Folk tale
- Name: The Boots of Buffalo Leather
- Aarne–Thompson grouping: ATU 952
- Country: Germany
- Published in: Grimms' Fairy Tales

= The Boots of Buffalo Leather =

German fairy tale

"The Boots of Buffalo Leather" (Der Stiefel von Büffelleder) is a German fairy tale collected by the Brothers Grimm, number 199.

It is Aarne-Thompson type 952, The King and the Soldier.

==Synopsis==
A soldier, renowned for his braveness, has just been relieved from the army. He owns an old rain coat and boots in buffalo leather. During his voyage he meets a huntsman in the woods; they are both lost. They decide to travel along together and see a house in the distance. An old woman opens the door and tells them it's a robbers' den, but the men still decide to stay, despite the huntsmen's objections. The woman hides them, but when the 12 robbers arrive home the soldier deliberately coughs to be noticed and they are immediately taken prisoner. The soldier remains calm and tells the robbers that he and his friend want to eat and drink first. The robbers allow this and after the soldier has dined he brandishes the contents of a wine bottle over the robbers' heads and says a magic spell that freezes them all, as if they were turned in stone.

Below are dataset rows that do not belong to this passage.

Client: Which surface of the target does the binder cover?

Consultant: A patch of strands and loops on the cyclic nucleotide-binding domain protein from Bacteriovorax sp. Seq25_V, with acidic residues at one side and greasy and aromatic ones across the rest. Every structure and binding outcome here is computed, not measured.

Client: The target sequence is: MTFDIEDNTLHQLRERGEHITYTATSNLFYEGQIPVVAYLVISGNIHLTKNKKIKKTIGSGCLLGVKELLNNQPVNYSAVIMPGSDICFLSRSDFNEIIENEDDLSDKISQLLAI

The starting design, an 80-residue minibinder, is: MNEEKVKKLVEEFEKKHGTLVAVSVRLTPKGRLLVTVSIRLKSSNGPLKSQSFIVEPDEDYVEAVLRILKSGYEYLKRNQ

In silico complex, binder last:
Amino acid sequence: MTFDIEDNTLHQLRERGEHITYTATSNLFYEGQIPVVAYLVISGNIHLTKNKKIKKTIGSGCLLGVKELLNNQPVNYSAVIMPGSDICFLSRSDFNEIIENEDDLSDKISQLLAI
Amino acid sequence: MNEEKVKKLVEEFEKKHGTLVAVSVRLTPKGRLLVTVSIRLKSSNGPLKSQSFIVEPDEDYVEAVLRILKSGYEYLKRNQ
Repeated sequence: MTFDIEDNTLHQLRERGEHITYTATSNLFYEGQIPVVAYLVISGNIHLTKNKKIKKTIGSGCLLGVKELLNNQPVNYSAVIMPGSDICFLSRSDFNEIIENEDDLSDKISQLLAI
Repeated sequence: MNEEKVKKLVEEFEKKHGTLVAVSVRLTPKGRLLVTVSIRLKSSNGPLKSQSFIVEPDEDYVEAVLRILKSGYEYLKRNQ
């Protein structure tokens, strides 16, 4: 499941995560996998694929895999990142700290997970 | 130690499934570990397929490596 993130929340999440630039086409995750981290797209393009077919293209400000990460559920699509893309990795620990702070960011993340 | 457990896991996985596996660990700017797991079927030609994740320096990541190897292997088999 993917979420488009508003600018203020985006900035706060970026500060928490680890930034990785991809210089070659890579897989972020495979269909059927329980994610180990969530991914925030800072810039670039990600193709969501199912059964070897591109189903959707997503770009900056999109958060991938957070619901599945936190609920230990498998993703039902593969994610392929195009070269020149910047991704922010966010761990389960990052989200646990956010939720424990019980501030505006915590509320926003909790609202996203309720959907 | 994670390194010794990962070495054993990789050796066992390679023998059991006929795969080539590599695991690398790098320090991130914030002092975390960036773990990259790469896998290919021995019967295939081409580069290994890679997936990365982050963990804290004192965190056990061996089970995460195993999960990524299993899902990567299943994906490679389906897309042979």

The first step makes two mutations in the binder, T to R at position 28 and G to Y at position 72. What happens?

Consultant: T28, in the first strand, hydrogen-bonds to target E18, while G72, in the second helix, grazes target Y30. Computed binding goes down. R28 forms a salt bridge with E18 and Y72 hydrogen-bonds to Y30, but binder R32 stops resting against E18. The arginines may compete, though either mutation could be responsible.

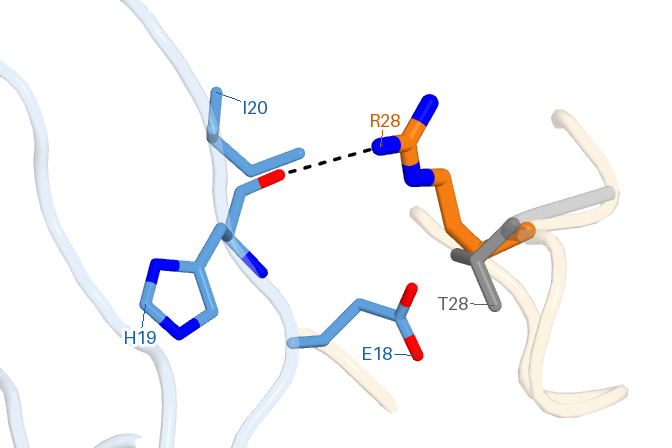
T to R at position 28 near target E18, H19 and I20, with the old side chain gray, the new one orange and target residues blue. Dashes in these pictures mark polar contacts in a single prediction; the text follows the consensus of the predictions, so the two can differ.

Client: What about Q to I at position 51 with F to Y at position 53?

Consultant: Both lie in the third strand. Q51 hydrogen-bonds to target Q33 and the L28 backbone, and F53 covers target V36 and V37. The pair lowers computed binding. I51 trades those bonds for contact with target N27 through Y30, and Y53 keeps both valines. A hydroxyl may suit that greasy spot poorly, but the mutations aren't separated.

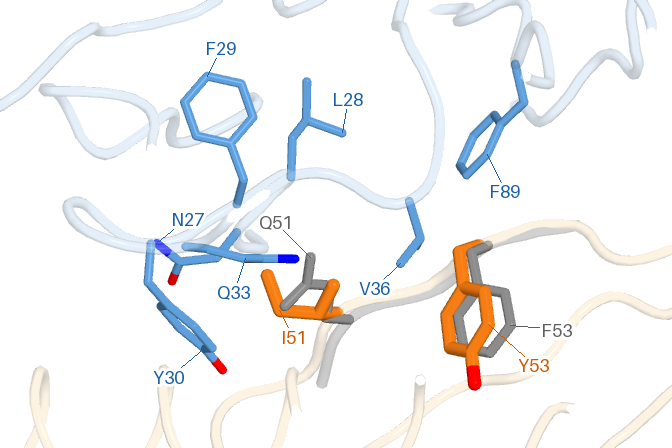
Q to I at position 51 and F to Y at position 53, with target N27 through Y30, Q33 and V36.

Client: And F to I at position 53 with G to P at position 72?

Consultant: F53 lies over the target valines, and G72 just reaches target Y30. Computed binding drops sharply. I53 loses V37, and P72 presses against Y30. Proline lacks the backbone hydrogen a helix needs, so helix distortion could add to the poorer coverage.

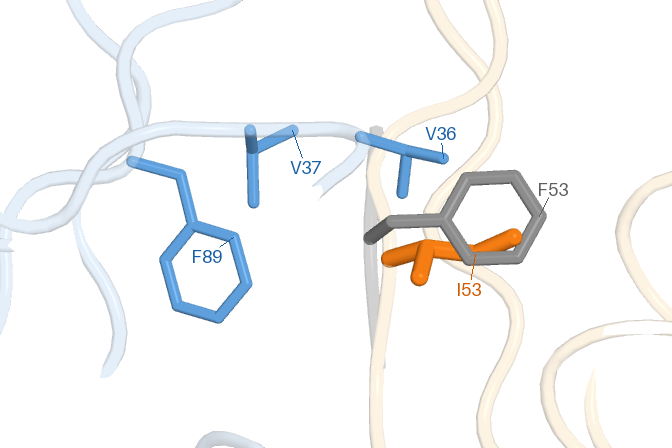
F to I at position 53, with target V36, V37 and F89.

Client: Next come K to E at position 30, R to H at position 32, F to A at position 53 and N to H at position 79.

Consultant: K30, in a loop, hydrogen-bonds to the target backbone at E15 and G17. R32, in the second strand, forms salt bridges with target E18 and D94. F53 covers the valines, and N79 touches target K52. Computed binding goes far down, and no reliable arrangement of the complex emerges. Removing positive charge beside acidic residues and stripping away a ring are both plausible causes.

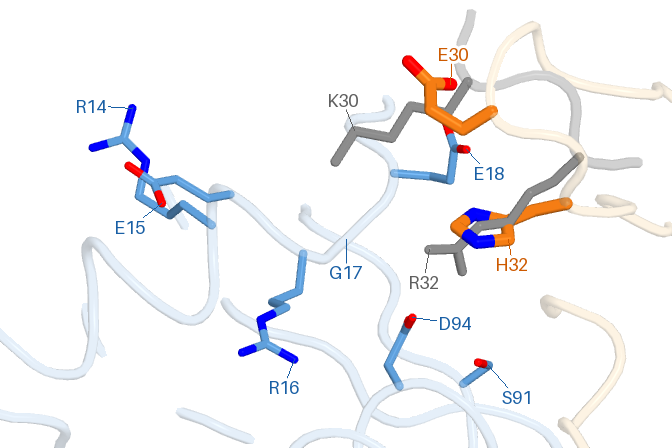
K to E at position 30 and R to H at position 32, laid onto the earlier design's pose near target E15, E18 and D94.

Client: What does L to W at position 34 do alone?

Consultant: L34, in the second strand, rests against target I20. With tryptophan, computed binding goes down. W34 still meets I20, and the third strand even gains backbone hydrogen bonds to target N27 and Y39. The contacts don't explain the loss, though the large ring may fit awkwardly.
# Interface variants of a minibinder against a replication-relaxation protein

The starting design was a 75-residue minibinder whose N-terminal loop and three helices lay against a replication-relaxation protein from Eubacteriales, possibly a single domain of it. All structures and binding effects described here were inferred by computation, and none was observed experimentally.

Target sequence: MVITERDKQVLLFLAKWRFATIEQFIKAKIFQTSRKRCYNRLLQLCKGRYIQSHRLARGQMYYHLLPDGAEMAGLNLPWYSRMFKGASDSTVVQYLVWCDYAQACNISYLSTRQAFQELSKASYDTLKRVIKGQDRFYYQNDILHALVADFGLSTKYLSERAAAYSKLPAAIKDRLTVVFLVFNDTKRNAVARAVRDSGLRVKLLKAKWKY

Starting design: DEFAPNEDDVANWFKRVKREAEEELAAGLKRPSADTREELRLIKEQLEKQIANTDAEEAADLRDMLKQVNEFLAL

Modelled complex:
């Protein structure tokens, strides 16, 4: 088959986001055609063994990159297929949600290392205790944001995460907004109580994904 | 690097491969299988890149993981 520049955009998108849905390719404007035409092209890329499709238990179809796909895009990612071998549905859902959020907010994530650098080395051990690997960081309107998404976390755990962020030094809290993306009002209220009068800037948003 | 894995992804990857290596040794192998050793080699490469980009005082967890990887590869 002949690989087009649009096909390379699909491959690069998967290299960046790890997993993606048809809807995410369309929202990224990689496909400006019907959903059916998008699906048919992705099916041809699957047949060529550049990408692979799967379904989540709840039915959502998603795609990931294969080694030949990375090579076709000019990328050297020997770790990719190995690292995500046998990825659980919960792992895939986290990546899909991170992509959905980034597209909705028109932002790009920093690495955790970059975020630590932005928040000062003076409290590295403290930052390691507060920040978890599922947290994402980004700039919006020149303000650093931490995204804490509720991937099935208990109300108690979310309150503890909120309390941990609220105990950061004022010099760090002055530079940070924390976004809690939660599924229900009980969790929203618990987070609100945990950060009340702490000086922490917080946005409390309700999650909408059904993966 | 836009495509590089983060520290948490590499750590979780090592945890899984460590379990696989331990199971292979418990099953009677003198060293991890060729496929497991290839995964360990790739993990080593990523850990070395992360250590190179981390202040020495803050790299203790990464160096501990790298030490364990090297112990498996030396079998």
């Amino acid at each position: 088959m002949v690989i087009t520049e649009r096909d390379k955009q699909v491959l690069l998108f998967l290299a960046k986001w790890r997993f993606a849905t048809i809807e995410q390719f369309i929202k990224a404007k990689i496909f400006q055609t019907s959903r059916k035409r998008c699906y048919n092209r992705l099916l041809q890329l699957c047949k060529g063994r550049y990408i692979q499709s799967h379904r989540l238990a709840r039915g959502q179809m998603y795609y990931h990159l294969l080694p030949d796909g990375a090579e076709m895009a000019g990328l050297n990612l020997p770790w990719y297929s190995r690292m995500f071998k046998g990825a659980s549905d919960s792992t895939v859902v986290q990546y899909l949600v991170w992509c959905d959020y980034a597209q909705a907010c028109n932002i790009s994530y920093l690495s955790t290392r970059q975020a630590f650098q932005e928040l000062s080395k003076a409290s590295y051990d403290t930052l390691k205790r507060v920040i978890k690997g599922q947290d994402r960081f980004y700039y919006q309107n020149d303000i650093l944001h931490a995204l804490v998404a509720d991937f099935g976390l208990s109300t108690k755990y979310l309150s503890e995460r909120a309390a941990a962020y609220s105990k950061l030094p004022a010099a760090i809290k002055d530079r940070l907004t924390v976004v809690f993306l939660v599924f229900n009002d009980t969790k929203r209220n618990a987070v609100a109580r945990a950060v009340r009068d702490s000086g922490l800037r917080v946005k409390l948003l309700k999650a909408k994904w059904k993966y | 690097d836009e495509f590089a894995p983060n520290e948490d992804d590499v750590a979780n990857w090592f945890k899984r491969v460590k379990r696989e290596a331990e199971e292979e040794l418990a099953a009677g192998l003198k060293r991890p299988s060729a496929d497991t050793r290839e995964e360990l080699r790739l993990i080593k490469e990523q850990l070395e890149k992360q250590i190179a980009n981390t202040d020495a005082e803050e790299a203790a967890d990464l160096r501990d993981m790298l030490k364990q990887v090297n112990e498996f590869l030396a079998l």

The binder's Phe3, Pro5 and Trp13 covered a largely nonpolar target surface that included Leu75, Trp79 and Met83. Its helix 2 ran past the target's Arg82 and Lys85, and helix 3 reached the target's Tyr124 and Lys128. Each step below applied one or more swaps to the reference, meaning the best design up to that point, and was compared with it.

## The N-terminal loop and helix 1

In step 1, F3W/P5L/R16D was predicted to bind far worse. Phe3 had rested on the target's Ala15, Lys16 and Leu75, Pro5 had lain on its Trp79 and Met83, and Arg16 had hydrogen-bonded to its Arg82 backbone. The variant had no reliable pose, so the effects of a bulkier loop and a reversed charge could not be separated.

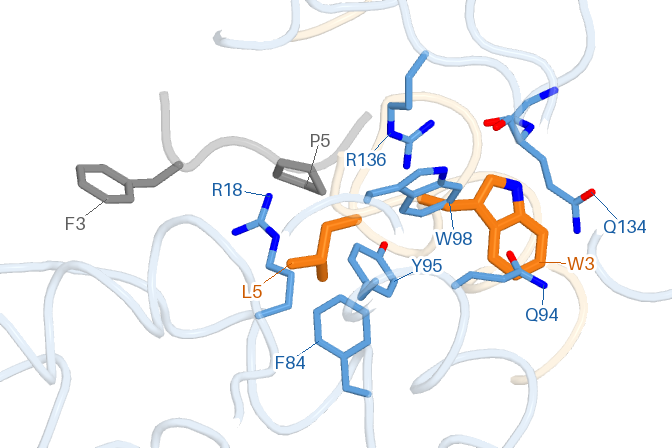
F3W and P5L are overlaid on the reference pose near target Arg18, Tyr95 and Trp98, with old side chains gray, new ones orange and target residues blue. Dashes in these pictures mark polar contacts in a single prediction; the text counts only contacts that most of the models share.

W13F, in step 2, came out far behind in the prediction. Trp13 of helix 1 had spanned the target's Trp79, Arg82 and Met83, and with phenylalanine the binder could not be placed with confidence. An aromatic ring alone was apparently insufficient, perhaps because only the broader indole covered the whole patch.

The soldier and the huntsman then go to the local town to get some of the soldiers' old friends, bring them to the den and lifts the magic spell, causing the robbers to be able to move again, but they are immediately arrested and sent to prison. As the soldier and the huntsmen return with the imprisoned thieves they are greeted by a joyous crowd of people. The soldier wonders why everybody is so enthusiastic? The huntsmen explains that they have all gathered to greet the king, who was absent for a long time but has now returned to the country. When the soldiers asks where the king is it turns out that the huntsman is the king in disguise, and the king promises to supply his needs thereafter, but the soldier must never drink his health without permission.